By the time I had digested the notebooks I had begun to notice the regular pattern of the twins’ walks; they would disappear around the point that bounded the western end of the beach, and then, a half hour later, they would return, looking worn out. Perhaps, I thought, they were doing something there that would shed light on my confusion, and so one morning I decided to follow them.

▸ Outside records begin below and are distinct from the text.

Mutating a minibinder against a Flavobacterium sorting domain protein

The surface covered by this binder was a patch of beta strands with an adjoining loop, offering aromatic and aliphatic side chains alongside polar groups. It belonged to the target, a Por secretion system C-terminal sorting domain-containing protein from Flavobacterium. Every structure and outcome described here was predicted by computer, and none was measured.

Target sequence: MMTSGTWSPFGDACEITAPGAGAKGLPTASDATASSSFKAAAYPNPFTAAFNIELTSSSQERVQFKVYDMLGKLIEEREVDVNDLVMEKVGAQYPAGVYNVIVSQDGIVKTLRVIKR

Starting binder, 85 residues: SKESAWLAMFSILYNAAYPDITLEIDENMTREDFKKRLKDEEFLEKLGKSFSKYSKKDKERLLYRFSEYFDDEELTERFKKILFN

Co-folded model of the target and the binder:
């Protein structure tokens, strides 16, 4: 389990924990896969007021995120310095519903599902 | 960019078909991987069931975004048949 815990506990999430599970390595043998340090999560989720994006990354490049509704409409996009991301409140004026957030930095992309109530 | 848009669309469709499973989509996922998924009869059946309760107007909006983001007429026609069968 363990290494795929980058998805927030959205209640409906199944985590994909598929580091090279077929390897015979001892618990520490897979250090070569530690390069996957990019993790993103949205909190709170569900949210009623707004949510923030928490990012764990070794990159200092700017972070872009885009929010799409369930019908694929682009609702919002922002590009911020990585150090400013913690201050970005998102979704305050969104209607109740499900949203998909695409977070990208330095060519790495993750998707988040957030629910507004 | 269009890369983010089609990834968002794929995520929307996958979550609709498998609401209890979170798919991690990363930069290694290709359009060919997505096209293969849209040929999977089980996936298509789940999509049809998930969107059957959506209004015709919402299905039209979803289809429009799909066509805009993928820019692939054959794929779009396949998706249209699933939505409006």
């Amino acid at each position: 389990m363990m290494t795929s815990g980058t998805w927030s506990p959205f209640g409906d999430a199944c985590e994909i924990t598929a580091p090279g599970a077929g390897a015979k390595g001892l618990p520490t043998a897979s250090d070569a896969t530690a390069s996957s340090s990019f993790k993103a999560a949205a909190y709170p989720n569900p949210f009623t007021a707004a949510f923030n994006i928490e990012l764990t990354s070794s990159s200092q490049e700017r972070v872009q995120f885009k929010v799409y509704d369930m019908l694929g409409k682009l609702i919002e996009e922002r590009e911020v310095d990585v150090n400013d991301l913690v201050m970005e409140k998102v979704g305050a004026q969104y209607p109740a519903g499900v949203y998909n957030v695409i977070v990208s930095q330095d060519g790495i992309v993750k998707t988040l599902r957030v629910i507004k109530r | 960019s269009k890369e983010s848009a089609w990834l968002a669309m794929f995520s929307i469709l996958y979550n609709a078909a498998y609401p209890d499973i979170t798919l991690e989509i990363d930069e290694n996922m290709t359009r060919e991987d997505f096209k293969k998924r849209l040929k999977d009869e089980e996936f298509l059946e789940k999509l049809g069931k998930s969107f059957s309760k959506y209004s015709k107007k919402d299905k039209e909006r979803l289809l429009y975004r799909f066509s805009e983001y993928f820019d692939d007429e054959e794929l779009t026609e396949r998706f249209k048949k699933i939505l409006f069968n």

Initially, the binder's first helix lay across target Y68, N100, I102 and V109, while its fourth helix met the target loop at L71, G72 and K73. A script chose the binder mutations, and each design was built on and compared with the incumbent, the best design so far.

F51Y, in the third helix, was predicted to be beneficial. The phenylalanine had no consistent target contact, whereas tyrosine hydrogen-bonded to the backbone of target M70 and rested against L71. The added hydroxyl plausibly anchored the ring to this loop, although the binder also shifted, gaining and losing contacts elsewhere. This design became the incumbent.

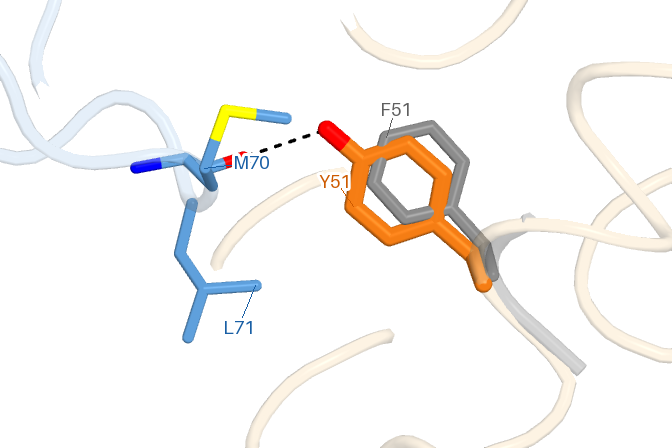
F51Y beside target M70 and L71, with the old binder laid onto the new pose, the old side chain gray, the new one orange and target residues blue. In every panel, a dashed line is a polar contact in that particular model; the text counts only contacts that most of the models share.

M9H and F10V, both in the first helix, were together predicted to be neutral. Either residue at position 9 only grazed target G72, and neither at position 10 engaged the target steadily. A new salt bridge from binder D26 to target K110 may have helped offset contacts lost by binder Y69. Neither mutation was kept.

The point was a spine of blackish rock shaped like a lizard’s tail that extended about fifty feet out into the water. Tom and Alise would always wade around it. I, however, scrambled up the side and lay flat like a sniper atop it. From my vantage I overlooked a narrow stretch of gravelly shingle, a little trough scooped out between the point and low, brown hills that rolled away inland. Tom and Alise were sitting ten or twelve feet below, passing a kif pipe, coughing, exhaling billows of smoke. That puzzled me. Why would they come here just to get high? I scrunched into a more comfortable position. It was a bright, breezy day; the sea was heaving with a light chop, but the waves slopping onto the shingle were ripples. A few fishing boats were herding a freighter along the horizon. I turned my attention back to the twins. They were standing, making peculiar gestures that reminded me of Tai Chi, though these were more labored. Then I noticed that the air above the tidal margin had become distorted as with a heat haze … yet it was not hot in the least. I stared at the patch of distorted air—it was growing larger and larger—and I began to see odd translucent shapes eddying within it: they were similar to the shapes that the twins were always sketching. There was a funny pressure in my ears; a drop of sweat slid down the hollow of my throat, leaving a cold track.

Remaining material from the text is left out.